Tag Archives: leaves

Tapestry first steps: the Winter Hare and after

I have no memory of looking at a tapestry or a picture of a tapestry and thinking ‘I could do that’. Maybe Sara Lamb’s book Woven Treasures planted a seed. In 2015 I remember asking A to cut the centre out of a small piece of plywood to make a tiny (insanely tiny, really) portable loom, which I warped with scrap tatting cotton to needleweave a tiny 1″ square using scrap lengths of handspun silk on a flight somewhere. I don’t have a picture of it, but I remember finding throwing away that fragment and host of other small memories when packing to return to the UK.

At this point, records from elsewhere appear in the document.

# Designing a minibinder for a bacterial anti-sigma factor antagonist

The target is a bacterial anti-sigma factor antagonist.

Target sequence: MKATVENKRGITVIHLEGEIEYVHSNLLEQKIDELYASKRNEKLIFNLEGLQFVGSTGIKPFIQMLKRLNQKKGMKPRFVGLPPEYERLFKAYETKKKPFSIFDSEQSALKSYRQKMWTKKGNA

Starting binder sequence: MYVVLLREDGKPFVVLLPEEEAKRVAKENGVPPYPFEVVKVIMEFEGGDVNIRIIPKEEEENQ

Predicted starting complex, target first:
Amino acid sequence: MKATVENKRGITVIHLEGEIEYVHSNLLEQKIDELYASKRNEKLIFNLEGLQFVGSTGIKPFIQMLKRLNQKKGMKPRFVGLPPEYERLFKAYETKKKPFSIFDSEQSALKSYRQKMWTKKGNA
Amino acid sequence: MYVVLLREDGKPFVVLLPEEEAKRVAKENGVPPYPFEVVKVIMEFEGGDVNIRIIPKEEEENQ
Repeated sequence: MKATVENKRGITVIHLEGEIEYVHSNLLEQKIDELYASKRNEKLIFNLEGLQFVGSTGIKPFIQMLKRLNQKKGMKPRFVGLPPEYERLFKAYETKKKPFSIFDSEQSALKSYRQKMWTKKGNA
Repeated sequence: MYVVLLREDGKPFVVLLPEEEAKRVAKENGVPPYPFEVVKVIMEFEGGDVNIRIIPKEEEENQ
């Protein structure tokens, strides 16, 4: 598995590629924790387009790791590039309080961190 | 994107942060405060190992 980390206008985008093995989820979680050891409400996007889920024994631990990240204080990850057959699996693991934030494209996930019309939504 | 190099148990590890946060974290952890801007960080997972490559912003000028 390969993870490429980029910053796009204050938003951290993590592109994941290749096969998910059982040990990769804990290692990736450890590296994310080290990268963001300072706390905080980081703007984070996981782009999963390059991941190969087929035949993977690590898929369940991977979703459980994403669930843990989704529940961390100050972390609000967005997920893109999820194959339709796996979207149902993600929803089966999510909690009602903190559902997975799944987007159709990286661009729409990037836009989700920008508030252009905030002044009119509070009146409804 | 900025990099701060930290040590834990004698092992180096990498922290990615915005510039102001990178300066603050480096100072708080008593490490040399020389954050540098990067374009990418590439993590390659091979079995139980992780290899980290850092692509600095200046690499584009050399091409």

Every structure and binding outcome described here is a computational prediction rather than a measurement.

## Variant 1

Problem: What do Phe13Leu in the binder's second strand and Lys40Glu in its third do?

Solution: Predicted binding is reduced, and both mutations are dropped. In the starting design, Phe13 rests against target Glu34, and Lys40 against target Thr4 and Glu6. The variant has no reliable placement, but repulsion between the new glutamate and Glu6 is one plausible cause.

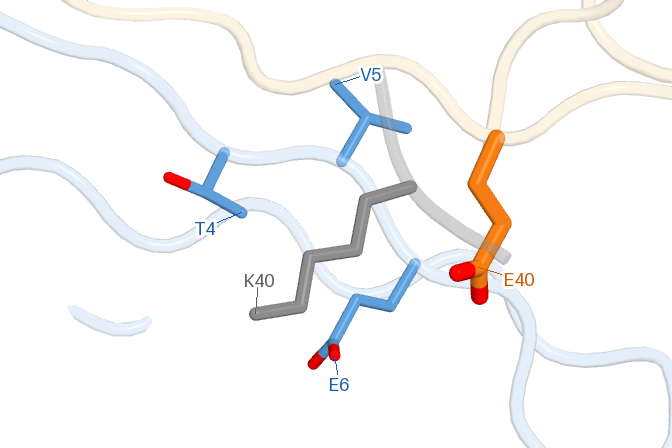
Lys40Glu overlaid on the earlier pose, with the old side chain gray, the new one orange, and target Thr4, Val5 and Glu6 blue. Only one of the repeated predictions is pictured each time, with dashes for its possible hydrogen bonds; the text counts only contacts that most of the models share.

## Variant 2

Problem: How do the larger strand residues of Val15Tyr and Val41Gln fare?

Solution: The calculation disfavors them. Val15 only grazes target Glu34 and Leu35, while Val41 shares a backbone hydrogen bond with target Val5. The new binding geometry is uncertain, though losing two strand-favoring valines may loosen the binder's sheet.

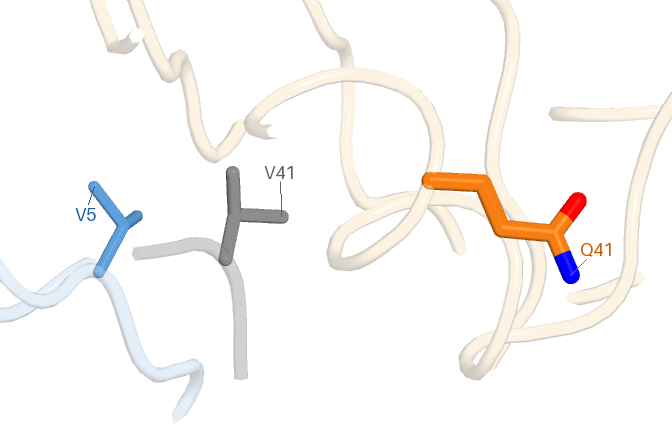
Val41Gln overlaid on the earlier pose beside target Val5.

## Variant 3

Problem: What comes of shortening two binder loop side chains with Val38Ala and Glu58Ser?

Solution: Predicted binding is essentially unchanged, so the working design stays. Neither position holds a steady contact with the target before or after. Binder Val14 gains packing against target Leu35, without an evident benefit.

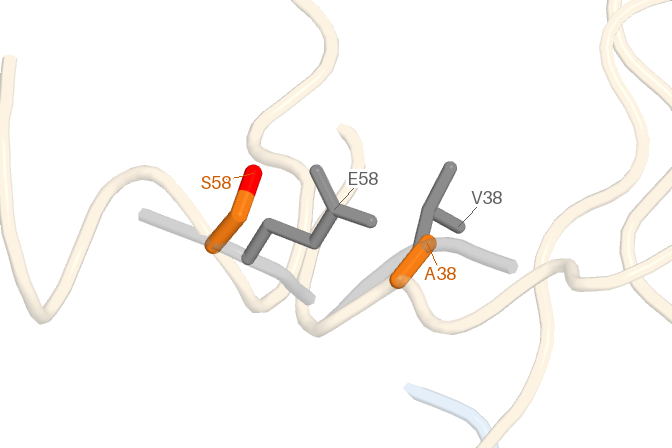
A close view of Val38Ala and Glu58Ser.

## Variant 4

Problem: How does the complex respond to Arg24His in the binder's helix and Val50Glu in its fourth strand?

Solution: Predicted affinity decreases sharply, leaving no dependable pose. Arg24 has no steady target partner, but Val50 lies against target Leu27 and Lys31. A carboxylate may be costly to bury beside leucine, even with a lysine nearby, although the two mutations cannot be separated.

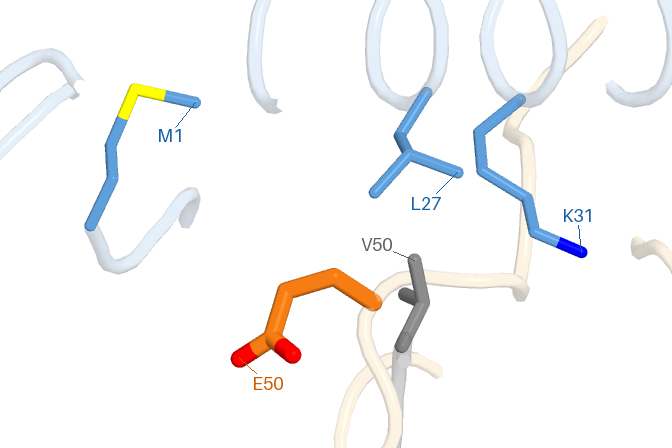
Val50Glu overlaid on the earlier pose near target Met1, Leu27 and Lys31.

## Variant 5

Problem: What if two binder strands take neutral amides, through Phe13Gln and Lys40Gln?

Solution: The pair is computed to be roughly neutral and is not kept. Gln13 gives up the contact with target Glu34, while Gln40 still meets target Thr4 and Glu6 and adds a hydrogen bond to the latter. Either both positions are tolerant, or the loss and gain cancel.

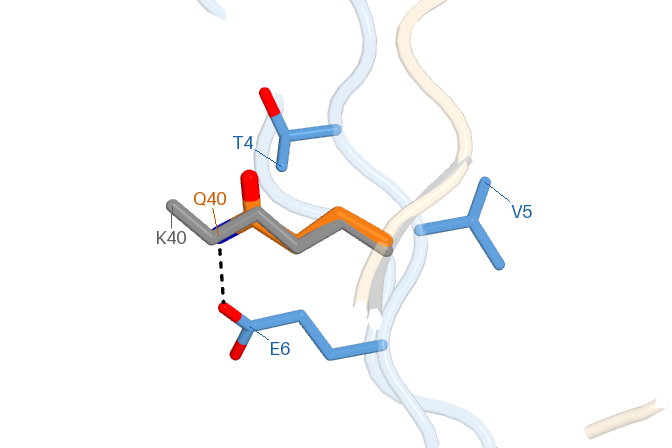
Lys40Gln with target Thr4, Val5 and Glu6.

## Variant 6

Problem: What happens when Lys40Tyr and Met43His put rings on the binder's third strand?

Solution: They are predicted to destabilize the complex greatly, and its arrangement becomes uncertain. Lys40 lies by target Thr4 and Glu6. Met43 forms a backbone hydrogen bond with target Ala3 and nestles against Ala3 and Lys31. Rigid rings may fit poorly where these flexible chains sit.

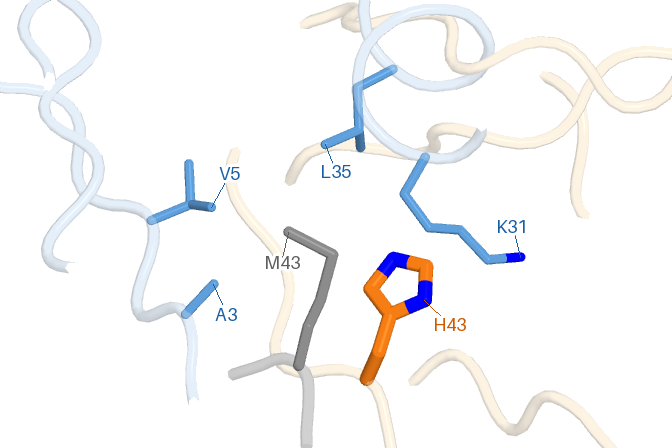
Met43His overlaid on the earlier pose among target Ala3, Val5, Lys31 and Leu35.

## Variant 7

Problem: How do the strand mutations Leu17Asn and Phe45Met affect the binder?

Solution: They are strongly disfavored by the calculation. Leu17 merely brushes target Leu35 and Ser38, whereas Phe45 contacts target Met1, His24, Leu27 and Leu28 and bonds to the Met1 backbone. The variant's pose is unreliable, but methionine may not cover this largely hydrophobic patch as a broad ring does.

In Canada in 2019 I was fortunate enough to be invited to join a group of tapestry weavers and fibre artists who met every Wednesday. The further I am from that time and place, the more clearly I see how much I learned about the sheer hard work of creating and the value of collaborative learning. I listened and learned as Linda Wallace and others drew cartoons, took photos, wove, unwove, offered up, blended, exchanged ideas and yarn, laughed, stopped for thought and coffee, and drew me in.
Those Wednesdays were wonder-full.
I miss those friends, their curiosity and drive to create, more than I can say.

In 2020 I put my sashiko to one side, bought a small Mirrix loom, found an image in my head and began.
This is the only image that shows most of the cartoon (the drawing held behind the warp). It also show something of the scrap handspun yarn I used.

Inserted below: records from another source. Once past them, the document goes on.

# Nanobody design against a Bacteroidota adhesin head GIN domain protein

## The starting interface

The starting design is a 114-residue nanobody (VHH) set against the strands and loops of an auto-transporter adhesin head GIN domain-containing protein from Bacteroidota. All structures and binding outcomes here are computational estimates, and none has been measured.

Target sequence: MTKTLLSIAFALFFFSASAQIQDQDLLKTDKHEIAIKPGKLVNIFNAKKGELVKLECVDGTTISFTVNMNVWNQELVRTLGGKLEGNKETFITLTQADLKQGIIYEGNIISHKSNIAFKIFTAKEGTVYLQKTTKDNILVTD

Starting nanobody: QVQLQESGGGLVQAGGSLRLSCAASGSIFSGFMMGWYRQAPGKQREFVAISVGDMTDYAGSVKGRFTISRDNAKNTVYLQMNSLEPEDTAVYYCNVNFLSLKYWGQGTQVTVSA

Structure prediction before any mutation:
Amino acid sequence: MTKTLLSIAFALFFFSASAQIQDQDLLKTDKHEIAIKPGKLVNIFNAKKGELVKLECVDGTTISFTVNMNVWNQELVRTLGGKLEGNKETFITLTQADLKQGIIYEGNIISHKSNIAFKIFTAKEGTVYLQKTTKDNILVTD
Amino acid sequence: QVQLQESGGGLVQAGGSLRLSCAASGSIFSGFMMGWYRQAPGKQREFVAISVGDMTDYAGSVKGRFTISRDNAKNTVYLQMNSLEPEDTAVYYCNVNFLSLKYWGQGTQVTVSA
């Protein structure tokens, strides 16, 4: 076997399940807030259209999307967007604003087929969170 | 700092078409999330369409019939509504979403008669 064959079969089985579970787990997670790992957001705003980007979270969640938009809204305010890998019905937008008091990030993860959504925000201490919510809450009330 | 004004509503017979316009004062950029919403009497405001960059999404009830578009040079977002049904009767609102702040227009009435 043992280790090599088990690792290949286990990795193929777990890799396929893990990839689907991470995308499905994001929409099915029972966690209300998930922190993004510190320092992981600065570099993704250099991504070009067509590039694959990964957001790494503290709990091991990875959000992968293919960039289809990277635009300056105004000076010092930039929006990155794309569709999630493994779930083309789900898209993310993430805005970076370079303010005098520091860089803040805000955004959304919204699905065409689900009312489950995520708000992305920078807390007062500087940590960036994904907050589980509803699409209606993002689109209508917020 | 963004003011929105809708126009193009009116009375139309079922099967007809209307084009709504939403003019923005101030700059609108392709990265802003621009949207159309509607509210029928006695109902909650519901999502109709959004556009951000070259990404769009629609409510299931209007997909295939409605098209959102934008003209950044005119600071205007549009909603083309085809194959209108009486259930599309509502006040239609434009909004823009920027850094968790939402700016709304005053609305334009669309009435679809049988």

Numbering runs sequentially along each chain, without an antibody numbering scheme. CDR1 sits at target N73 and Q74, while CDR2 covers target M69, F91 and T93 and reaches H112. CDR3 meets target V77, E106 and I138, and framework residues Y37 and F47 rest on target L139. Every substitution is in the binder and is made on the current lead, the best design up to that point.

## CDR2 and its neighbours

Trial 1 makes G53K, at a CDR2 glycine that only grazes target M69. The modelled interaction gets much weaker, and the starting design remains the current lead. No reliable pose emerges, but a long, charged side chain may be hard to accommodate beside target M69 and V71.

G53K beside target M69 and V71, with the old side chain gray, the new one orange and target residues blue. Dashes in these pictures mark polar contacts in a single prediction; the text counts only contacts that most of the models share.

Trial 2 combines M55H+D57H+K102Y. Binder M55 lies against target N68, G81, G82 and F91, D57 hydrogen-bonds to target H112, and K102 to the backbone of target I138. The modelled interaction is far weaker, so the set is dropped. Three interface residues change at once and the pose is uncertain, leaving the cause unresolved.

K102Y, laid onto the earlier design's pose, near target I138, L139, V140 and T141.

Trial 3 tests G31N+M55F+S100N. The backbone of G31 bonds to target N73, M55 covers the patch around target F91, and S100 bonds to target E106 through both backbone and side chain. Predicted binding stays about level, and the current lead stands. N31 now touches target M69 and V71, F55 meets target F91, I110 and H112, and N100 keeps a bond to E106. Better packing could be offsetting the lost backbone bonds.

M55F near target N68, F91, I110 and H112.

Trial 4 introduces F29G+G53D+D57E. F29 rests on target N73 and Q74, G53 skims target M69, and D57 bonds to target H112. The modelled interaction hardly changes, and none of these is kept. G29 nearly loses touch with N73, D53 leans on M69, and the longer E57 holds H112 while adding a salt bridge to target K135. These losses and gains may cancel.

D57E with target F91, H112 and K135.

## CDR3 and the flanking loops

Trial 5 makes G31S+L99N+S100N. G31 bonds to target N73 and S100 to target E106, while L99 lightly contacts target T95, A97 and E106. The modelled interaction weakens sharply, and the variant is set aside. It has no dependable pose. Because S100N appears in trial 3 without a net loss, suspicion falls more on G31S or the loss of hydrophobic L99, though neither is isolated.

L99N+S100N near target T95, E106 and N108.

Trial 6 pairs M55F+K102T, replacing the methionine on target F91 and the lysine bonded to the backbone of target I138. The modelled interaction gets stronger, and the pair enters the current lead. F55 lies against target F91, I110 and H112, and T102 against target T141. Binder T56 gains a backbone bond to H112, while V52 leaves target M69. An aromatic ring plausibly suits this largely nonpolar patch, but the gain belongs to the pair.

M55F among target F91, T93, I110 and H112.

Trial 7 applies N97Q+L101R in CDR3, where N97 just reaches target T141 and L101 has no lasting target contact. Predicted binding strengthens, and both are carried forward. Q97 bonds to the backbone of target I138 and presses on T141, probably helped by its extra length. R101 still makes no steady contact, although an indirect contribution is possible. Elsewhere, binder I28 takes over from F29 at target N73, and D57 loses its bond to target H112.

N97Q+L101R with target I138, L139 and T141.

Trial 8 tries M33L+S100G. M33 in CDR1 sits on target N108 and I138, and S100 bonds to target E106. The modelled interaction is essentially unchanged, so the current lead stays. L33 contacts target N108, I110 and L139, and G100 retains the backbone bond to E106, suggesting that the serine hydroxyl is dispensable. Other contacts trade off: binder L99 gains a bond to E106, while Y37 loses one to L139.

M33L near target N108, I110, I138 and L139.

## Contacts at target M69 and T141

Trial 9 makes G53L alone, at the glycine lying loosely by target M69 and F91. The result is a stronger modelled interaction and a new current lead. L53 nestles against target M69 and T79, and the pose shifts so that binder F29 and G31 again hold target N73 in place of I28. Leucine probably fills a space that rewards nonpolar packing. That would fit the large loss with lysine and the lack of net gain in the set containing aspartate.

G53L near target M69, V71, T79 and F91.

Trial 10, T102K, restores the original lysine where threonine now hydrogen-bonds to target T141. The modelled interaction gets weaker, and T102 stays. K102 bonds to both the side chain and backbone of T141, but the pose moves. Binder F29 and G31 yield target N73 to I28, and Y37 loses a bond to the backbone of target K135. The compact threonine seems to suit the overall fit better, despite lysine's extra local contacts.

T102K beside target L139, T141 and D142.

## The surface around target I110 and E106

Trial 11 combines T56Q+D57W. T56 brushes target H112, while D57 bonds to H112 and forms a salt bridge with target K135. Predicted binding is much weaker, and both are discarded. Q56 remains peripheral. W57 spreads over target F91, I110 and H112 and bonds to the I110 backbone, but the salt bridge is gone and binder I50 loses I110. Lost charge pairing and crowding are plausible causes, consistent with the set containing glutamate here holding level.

I look at these photos and remember the sheer frustration, every day. The cartoon was IN THE WAY when I manipulated the warp and every time the paper moves even a couple of millimetres I have to notice and move it back or the weaving will be the wrong shape. I tried drawing on the warps: the felt pen bled and blurred. I tried paired magnets to hold the cartoon (instead of tape, then stitching): if they were tight enough not to slip freely I couldn’t get them apart.
Working with crochet cotton and handspun I had no established guidelines for the number of weft yarns in the bundle for the sett and size of warp yarn. I was winging it with no experience, but I had the greatest good luck in the world: I could ask someone for advice. Sometimes it was as simple as ‘keep going’.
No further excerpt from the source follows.